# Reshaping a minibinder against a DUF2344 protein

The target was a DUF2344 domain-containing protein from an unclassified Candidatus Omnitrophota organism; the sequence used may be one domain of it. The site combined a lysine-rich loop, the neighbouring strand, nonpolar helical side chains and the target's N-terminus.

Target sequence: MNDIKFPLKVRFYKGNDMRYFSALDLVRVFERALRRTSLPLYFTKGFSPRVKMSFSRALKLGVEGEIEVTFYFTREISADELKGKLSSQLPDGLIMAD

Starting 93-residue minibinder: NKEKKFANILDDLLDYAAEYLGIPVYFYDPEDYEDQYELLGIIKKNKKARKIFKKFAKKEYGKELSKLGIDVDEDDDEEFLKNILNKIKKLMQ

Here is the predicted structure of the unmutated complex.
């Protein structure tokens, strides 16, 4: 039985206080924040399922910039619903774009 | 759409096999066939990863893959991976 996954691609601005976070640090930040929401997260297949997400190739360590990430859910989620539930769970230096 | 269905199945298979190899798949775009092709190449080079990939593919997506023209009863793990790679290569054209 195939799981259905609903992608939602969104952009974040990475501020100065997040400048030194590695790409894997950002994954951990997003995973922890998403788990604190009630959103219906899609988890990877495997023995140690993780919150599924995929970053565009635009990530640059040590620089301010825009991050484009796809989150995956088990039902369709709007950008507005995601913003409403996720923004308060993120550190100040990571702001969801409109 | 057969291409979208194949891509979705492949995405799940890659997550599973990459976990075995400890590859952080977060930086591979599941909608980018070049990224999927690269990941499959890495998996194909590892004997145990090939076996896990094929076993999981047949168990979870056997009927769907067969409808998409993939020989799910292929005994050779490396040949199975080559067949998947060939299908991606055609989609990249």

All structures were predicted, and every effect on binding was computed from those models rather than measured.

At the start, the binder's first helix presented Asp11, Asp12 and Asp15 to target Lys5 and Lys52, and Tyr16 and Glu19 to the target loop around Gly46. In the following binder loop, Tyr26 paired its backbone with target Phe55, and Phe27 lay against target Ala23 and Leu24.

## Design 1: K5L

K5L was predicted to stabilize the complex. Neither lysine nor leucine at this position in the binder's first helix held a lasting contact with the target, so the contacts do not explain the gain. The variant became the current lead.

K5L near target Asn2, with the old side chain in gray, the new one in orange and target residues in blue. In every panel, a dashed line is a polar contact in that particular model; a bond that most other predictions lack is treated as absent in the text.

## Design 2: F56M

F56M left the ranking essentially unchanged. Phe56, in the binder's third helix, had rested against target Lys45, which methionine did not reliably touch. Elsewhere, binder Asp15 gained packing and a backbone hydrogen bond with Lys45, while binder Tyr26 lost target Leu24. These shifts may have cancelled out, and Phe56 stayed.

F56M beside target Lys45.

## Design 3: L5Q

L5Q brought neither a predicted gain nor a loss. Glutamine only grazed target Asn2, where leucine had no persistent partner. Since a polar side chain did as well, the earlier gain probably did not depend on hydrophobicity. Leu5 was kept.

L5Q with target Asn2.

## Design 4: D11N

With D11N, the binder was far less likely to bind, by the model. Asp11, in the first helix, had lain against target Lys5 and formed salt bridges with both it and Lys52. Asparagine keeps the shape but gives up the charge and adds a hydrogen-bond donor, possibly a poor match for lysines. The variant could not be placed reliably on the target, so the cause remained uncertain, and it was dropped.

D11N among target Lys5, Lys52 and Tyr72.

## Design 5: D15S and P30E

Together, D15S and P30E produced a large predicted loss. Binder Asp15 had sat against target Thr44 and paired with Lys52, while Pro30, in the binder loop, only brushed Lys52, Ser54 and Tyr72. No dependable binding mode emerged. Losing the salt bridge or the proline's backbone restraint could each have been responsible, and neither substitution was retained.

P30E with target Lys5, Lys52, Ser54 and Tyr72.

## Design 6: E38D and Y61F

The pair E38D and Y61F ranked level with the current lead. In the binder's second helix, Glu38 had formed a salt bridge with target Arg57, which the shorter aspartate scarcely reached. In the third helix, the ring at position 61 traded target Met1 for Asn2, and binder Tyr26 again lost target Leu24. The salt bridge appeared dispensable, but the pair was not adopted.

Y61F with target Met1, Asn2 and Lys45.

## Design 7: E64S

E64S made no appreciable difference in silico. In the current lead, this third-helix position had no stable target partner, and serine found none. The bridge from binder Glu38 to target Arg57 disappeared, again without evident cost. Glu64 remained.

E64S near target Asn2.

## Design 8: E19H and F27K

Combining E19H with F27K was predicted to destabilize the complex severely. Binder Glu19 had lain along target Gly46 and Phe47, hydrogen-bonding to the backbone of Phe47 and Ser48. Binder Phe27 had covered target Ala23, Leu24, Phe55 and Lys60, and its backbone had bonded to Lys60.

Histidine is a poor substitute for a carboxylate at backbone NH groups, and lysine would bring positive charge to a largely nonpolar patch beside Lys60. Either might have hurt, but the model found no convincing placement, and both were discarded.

------------------------------------------------------------------------

§ Your task: Search the listing above for lines containing "beside", and copy them.

§ Solution:
F56M beside target Lys45.
Histidine is a poor substitute for a carboxylate at backbone NH groups, and lysine would bring positive charge to a largely nonpolar patch beside Lys60. Either might have hurt, but the model found no convincing placement, and both were discarded.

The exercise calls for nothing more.